I servizi segreti sloveni avrebbero confermato la presenza di agenti di Black Cube nella sede del partito di Janša. Lui stesso ha confermato di conoscere e aver avuto rapporti con Giora Eiland, ex capo del Consiglio di Sicurezza Nazionale di Israele e figura collegata a Black Cube, ma ha negato qualsiasi coinvolgimento dell’agenzia nella campagna elettorale.

Golob ha immediatamente denunciato una “chiara minaccia ibrida contro l’Unione Europea”, suggerendo una ritorsione internazionale dovuta ad alcune sue critiche verso la politica di Israele a Gaza.

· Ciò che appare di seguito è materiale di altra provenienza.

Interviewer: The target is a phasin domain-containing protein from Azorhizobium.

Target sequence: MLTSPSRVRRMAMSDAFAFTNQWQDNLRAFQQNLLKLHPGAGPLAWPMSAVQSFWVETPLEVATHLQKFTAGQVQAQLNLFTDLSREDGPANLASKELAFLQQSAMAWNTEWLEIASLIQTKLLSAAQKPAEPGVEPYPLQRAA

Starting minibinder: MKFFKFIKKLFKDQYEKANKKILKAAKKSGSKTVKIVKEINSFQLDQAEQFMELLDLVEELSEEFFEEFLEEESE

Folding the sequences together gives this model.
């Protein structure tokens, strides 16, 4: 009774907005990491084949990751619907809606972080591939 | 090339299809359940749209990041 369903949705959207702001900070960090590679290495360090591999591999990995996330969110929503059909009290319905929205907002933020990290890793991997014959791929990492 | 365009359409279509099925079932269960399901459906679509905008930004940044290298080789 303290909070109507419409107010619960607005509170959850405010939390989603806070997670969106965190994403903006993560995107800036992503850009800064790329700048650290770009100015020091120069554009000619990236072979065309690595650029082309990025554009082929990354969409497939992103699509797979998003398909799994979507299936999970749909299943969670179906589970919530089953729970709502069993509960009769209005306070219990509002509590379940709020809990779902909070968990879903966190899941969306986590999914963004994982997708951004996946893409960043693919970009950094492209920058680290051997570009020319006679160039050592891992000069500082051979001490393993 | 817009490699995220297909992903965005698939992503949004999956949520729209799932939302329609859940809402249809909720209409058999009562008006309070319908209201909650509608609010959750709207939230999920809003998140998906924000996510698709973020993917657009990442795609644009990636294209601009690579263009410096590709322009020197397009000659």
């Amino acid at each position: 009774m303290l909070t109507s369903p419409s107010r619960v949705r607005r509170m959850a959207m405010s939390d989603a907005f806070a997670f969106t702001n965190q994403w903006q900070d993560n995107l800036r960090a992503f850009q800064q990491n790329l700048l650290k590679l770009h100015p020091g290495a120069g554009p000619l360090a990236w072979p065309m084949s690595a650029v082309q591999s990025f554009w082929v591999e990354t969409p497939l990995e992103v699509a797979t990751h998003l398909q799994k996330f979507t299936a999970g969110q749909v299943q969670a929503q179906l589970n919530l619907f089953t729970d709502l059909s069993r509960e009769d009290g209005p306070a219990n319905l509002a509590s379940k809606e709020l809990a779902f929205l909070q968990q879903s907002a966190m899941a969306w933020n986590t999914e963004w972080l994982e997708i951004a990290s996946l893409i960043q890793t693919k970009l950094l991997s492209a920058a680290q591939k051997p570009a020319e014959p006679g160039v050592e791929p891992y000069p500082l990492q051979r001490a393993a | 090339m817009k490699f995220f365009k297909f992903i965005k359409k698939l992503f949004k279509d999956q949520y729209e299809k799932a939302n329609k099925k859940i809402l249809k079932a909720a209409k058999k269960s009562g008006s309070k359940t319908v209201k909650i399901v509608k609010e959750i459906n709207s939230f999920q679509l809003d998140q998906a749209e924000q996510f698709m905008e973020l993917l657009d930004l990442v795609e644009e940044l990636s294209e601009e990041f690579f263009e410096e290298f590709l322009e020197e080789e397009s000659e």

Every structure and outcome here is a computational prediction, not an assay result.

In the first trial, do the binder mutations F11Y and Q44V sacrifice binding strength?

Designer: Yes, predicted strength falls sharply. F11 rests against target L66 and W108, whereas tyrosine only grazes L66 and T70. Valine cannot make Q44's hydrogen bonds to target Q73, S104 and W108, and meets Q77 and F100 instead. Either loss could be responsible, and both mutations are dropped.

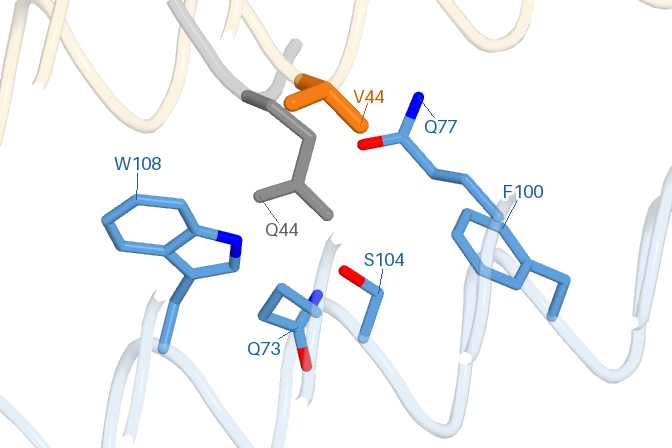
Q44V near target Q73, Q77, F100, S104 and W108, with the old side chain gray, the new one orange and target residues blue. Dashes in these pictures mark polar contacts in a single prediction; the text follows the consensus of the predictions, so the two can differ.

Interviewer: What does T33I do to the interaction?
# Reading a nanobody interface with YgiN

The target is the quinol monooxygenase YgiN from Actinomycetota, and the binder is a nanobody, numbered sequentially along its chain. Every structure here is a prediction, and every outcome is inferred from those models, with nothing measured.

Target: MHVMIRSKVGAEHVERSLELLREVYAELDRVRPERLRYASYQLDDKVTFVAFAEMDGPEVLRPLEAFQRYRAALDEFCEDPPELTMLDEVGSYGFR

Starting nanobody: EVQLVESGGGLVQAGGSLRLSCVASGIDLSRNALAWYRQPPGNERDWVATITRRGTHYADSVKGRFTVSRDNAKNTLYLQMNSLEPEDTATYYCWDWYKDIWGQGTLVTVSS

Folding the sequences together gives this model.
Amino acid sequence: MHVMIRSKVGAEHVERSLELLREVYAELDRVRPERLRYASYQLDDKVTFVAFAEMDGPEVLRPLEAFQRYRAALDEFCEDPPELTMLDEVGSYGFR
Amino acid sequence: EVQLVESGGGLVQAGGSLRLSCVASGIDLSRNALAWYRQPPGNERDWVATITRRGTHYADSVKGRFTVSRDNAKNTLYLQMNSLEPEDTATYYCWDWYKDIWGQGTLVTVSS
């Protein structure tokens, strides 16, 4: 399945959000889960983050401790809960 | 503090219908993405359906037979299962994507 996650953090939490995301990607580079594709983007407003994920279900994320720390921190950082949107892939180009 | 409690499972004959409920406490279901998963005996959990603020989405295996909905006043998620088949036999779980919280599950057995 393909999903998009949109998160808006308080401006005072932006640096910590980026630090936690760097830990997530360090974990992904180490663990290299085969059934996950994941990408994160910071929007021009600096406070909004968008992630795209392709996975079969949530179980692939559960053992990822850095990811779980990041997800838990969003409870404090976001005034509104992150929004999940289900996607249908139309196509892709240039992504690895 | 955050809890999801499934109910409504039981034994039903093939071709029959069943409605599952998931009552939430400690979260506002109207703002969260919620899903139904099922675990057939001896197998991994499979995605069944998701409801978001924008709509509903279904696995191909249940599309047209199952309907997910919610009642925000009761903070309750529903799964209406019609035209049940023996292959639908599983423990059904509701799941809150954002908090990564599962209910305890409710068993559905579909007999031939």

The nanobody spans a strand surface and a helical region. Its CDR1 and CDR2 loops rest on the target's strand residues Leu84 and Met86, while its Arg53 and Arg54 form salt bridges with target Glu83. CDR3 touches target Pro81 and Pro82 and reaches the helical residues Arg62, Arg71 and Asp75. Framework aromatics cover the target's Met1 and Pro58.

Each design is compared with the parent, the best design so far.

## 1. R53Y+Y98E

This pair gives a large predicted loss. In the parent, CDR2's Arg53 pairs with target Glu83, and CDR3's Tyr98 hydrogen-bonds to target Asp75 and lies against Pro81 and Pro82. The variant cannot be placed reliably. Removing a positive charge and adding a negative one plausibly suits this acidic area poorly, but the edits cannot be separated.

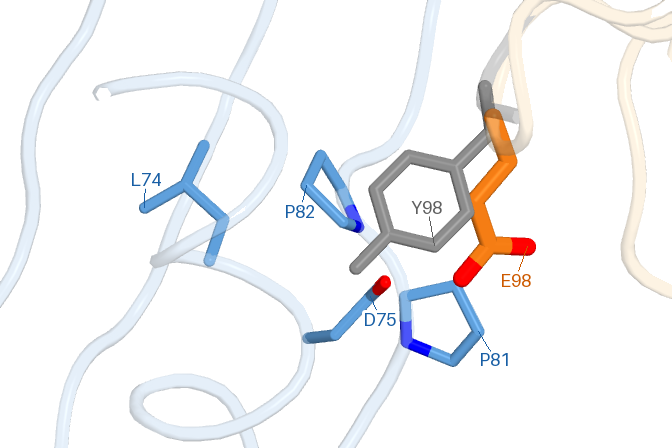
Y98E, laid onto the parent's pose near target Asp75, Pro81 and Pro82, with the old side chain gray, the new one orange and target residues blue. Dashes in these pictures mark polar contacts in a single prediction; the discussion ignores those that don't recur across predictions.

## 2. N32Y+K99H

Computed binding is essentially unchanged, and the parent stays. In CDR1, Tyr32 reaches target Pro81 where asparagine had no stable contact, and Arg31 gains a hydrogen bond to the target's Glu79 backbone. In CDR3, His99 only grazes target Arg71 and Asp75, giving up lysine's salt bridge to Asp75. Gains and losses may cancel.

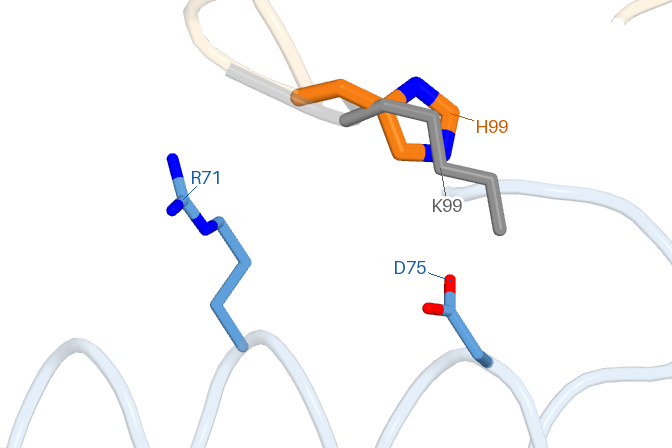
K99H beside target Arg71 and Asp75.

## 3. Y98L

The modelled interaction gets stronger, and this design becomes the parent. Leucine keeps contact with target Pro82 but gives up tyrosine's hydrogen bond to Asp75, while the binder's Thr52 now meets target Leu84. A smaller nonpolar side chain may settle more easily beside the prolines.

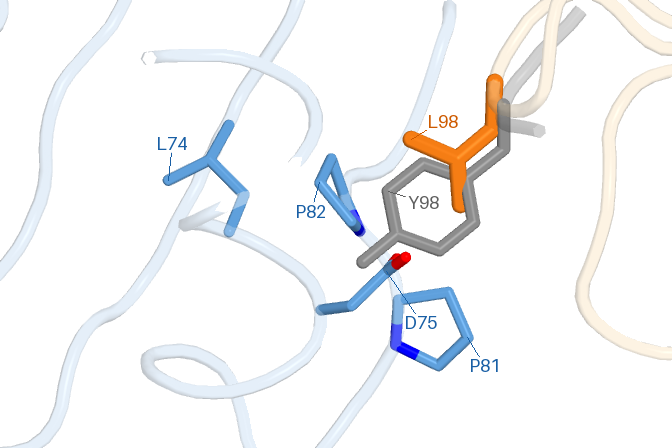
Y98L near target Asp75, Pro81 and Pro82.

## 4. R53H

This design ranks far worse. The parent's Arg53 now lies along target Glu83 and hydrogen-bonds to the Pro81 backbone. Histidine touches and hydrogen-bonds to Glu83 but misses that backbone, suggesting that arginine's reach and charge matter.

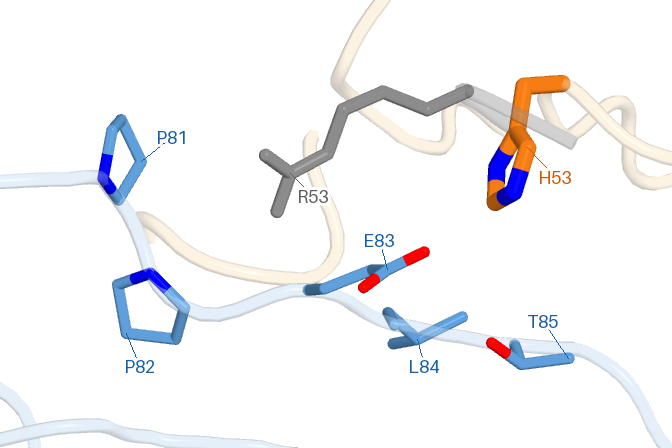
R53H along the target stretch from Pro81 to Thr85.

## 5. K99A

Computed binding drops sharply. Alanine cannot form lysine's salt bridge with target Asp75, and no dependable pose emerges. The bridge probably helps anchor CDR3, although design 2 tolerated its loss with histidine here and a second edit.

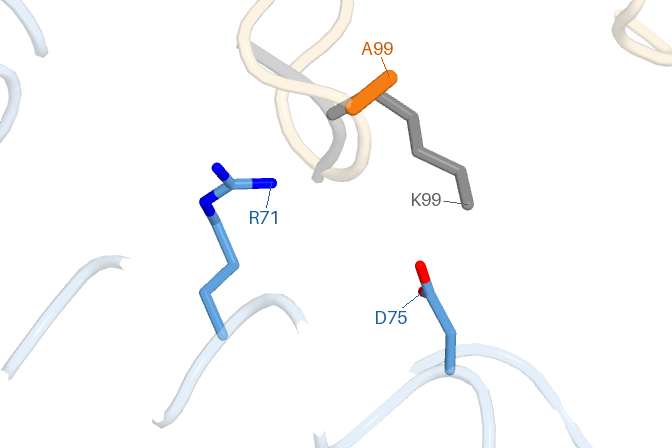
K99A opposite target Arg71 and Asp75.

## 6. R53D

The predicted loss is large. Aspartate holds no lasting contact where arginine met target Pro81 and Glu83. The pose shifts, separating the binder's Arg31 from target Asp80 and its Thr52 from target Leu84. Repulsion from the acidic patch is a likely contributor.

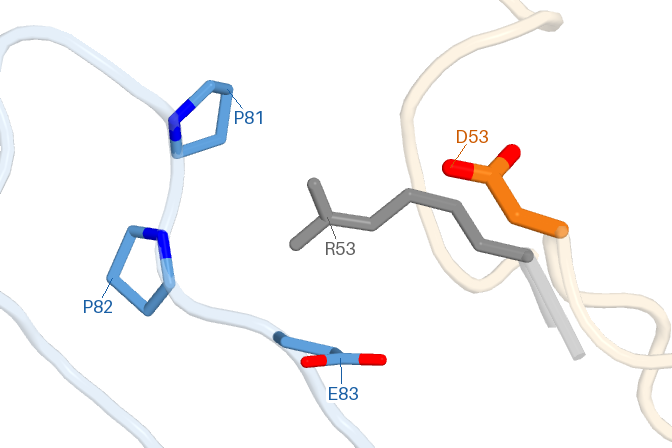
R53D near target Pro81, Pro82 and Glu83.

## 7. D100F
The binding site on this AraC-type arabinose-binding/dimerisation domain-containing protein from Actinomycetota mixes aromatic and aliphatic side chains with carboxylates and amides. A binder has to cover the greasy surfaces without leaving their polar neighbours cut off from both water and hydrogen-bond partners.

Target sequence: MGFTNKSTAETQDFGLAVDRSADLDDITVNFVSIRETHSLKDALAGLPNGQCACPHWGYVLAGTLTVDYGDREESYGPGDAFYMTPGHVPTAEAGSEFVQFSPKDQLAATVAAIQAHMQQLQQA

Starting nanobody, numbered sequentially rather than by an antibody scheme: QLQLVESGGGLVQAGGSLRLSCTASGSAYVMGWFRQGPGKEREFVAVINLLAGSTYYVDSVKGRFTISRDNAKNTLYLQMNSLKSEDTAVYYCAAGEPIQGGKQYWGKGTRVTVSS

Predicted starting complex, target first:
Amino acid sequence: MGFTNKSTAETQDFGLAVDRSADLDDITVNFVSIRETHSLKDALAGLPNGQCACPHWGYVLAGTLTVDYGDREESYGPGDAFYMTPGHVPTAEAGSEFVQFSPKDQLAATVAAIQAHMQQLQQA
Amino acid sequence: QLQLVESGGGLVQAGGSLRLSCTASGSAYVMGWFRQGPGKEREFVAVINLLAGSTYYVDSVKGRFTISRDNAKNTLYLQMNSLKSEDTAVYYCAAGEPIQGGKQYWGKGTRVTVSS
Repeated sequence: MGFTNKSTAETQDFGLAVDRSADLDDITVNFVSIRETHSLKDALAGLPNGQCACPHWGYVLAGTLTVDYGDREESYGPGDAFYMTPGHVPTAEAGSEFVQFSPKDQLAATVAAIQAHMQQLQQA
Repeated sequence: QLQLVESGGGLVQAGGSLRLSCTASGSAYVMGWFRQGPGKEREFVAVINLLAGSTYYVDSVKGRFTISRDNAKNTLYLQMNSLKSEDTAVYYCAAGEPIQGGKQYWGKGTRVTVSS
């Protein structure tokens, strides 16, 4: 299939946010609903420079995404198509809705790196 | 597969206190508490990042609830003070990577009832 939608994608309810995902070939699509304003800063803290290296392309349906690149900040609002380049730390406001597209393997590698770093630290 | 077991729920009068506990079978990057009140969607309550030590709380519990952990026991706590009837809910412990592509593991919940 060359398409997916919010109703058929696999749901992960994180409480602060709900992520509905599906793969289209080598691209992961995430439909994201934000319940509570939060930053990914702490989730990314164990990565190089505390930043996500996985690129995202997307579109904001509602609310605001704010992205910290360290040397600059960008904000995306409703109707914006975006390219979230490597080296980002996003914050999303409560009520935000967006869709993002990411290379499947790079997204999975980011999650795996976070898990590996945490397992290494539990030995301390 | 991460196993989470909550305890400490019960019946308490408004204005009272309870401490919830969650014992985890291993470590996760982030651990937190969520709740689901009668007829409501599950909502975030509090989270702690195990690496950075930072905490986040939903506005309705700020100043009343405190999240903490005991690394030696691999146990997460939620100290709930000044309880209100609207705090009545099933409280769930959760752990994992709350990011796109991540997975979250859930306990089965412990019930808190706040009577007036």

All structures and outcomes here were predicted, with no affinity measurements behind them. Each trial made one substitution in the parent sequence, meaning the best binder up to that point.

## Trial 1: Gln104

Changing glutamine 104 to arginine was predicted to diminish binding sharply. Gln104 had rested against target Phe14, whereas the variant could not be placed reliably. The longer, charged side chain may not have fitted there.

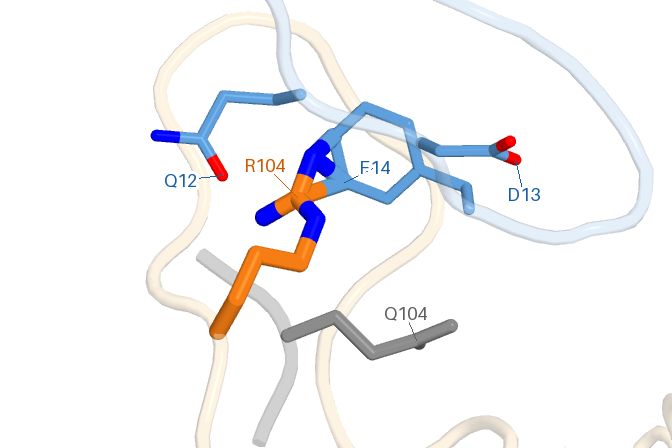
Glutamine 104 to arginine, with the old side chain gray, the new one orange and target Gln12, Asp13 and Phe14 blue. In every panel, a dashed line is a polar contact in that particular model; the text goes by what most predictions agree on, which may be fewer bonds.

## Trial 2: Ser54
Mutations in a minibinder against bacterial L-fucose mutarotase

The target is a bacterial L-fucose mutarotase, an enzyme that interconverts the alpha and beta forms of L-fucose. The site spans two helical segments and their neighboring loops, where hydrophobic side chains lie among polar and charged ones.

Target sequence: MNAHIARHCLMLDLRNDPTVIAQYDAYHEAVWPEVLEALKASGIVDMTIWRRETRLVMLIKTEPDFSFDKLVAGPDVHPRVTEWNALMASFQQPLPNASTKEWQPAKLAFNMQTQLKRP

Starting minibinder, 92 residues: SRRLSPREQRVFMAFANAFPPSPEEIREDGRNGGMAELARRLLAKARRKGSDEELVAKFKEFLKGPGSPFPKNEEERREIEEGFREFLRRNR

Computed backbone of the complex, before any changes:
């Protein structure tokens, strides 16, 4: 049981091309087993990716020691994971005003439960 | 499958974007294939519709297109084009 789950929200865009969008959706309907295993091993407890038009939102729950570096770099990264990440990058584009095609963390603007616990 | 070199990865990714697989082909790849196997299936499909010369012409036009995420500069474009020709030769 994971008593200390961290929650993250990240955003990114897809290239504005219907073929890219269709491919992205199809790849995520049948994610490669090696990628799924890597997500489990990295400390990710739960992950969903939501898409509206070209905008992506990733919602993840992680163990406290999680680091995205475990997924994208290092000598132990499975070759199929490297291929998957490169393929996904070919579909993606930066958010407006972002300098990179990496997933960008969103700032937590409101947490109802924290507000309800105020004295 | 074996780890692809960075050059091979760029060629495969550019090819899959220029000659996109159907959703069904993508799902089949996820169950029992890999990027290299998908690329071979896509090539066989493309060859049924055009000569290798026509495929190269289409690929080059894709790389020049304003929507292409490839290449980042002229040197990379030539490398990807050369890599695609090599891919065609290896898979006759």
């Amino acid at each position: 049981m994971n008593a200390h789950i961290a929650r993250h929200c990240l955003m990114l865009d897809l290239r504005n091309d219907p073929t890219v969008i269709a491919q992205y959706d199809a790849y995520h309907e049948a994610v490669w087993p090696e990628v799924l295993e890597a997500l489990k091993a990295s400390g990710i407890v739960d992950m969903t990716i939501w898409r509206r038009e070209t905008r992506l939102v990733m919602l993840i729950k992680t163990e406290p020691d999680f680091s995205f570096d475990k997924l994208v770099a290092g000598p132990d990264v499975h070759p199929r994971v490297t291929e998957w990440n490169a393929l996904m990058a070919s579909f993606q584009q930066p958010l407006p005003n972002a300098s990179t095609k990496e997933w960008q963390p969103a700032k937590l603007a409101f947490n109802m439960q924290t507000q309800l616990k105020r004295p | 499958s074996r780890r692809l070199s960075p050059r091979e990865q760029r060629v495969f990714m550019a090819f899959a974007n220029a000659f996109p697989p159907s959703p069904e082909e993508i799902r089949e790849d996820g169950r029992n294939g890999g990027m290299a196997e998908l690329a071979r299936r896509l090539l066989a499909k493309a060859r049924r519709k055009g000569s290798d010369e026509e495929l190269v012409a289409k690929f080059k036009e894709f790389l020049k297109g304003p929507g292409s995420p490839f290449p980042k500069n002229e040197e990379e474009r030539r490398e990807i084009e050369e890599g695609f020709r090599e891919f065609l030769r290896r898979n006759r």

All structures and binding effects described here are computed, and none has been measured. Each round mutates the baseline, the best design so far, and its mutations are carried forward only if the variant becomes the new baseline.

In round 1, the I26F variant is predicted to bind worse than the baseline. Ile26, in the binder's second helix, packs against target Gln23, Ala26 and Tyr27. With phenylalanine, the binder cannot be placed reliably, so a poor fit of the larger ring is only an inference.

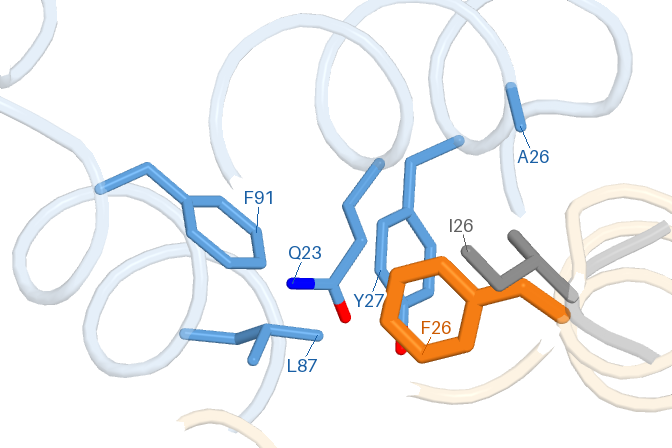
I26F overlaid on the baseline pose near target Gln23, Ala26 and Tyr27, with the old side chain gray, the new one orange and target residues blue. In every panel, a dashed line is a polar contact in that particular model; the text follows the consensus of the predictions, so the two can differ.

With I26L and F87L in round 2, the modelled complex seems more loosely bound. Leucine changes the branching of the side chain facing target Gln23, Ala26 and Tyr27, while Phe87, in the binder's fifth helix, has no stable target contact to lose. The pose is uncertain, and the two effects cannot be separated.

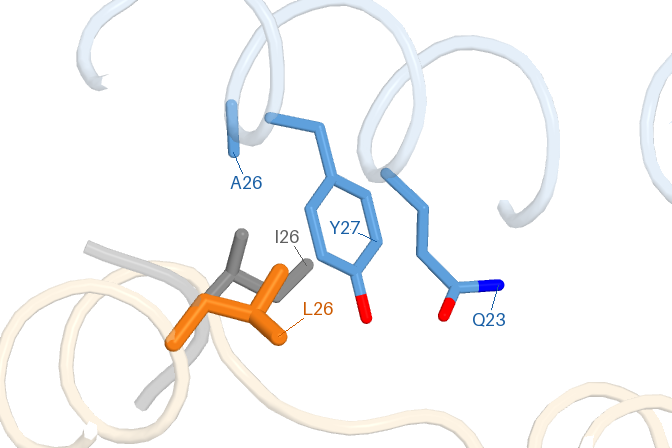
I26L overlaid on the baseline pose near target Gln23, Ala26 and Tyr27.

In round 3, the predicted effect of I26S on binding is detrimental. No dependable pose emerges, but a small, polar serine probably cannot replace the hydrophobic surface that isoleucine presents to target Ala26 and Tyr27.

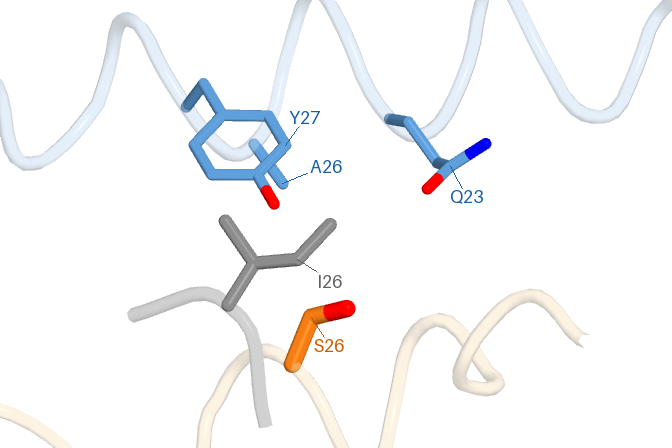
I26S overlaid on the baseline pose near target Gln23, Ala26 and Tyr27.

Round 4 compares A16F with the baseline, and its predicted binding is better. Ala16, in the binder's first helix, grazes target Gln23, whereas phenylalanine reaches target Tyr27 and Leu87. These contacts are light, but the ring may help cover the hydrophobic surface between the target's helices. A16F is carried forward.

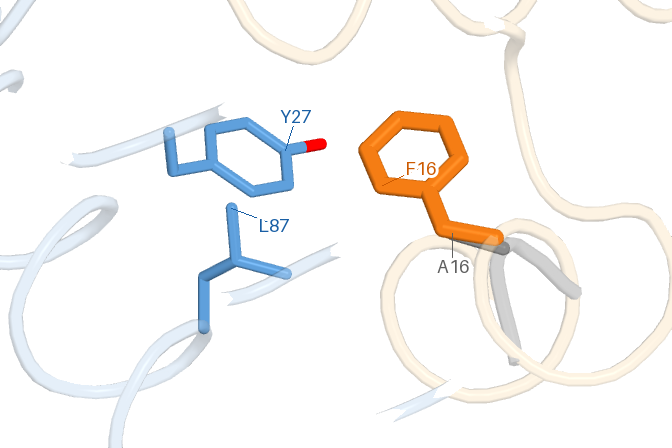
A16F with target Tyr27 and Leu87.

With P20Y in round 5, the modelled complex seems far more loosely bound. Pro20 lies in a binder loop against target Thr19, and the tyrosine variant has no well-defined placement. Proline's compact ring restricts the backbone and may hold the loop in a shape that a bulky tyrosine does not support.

Golob ha portato la denuncia direttamente al Consiglio Europeo, chiedendo indagini della Commissione Europea. Per ora, il primo ministro uscente ha incassato il sostegno di Macron, il quale avrebbe sposato la lettura di Golob, stando a ciò che riporta il New York Times.

Il problema, però, è che mentre siamo bombardati dalla propaganda che denuncia influenze russe sui processi elettorali europei, in questo caso la vicenda è stata coperta da un sostanziale silenzio che sa di attendismo. Nelle scorse settimane, Janša era diventato il “nemico” della UE nelle elezioni slovene, poiché ammiratore di Trump e alleato di ferro di Viktor Orbán, che si oppone alle politiche guerrafondaie sull’Ucraina.

Finché si trattava di considerare l’asse Janša-Orbán come un proxy di Putin e della Casa Bianca, andava tutto bene. Ora che anche Israele è entrato nella partita, il caso è diventato molto più delicato. Del resto, Golob si era detto propenso a partecipare alla causa per genocidio intentata contro Tel Aviv presso la Corte Internazionale di Giustizia, ma ha fatto marcia indietro pochi giorni prima delle elezioni.

Sarebbero stati funzionari della sicurezza a convincerlo, ricordandogli che molti sistemi di difesa informatica del paese sono di origine israeliana. Anche questo evento si delinea come un pesante intervento sionista sulla politica slovena, e potrebbe rafforzare la denuncia di interferenze israeliane sulle elezioni del paese, allargando lo scandalo. Staremo a vedere se, come al solito, il doppio standard europeo considererà tali interferenze pericolose solo se condotte dalla Russia, e non da un’entità genocida.